[Dataset records]
= Beginning of Section =

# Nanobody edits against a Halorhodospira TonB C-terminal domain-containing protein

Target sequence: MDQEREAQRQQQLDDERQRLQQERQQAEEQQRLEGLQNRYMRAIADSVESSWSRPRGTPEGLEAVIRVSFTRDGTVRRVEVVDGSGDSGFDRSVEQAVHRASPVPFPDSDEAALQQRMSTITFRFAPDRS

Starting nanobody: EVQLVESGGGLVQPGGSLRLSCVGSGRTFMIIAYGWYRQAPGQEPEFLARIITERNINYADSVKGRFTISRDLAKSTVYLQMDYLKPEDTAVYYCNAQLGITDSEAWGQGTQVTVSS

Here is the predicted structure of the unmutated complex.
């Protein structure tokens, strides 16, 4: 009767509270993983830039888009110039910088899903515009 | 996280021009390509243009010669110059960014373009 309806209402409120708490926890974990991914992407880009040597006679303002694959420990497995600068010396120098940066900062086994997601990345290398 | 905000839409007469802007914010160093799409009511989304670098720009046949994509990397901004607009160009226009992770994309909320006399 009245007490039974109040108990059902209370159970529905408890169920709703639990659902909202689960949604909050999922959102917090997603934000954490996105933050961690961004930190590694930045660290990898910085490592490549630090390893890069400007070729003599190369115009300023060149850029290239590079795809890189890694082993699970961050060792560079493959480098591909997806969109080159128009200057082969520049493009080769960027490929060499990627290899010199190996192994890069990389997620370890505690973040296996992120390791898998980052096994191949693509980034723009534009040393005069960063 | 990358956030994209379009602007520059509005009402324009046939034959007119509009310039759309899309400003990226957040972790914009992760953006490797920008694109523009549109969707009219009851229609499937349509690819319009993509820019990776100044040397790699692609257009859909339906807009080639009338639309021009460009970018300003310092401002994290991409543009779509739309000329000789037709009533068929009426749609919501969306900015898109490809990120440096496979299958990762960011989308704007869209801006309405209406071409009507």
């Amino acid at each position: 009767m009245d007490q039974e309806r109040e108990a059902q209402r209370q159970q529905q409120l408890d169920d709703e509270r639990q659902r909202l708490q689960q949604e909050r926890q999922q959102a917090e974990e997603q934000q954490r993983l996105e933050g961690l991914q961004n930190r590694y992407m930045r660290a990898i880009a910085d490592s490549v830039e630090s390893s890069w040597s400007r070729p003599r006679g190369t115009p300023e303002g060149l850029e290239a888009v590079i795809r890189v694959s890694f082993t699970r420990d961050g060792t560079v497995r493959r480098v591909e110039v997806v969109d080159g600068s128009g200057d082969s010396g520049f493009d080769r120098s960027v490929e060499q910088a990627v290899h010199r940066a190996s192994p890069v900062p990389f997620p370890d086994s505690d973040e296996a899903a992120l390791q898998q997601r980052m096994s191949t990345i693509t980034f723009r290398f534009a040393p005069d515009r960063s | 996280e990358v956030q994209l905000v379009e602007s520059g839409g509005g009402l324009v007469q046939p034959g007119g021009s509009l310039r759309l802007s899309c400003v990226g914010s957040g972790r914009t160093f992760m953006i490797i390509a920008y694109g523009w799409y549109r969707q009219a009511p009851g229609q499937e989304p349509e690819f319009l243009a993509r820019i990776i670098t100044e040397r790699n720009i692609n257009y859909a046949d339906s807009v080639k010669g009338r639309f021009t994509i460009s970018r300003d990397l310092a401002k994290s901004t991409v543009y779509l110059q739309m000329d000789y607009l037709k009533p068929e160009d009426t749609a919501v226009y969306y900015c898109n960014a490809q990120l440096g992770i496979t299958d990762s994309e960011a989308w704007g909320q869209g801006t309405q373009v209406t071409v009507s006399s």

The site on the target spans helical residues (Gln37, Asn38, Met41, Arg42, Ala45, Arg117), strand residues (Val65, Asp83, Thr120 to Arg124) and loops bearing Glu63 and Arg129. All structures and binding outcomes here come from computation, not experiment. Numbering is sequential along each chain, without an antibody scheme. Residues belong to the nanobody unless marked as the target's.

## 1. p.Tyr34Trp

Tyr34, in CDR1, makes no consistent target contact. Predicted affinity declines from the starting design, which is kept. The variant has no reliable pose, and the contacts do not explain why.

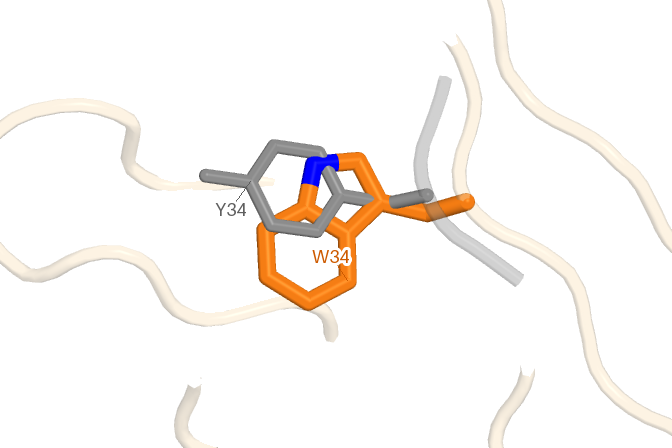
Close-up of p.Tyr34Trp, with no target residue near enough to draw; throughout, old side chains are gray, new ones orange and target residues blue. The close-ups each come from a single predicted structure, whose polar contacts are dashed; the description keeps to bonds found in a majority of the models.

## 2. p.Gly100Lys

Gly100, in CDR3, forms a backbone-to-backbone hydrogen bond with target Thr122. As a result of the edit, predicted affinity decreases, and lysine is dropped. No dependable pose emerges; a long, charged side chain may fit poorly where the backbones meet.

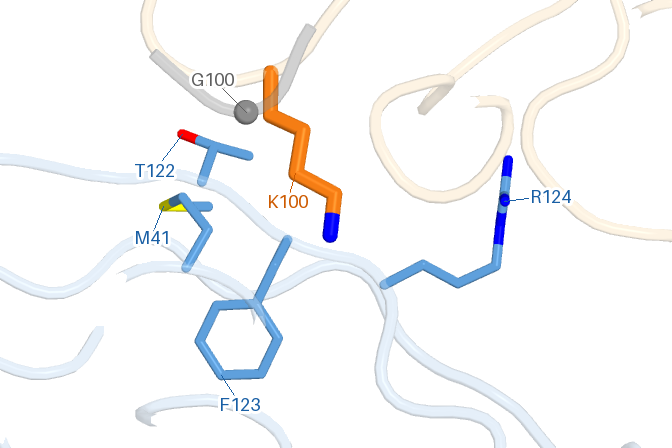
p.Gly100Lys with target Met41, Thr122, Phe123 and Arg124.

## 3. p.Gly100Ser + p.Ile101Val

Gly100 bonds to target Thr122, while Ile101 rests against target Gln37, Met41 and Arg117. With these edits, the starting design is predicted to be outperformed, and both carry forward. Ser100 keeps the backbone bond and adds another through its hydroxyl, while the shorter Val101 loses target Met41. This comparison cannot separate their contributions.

= End of Section =

[Work to be completed]
Pictures aside, set down the lines from the one containing "## 1. p.Tyr34Trp" through the end of the records above, exactly and only those.

[Response to the exercise]
## 1. p.Tyr34Trp

Tyr34, in CDR1, makes no consistent target contact. Predicted affinity declines from the starting design, which is kept. The variant has no reliable pose, and the contacts do not explain why.

Close-up of p.Tyr34Trp, with no target residue near enough to draw; throughout, old side chains are gray, new ones orange and target residues blue. The close-ups each come from a single predicted structure, whose polar contacts are dashed; the description keeps to bonds found in a majority of the models.

## 2. p.Gly100Lys

Gly100, in CDR3, forms a backbone-to-backbone hydrogen bond with target Thr122. As a result of the edit, predicted affinity decreases, and lysine is dropped. No dependable pose emerges; a long, charged side chain may fit poorly where the backbones meet.

p.Gly100Lys with target Met41, Thr122, Phe123 and Arg124.

## 3. p.Gly100Ser + p.Ile101Val

Gly100 bonds to target Thr122, while Ile101 rests against target Gln37, Met41 and Arg117. With these edits, the starting design is predicted to be outperformed, and both carry forward. Ser100 keeps the backbone bond and adds another through its hydroxyl, while the shorter Val101 loses target Met41. This comparison cannot separate their contributions.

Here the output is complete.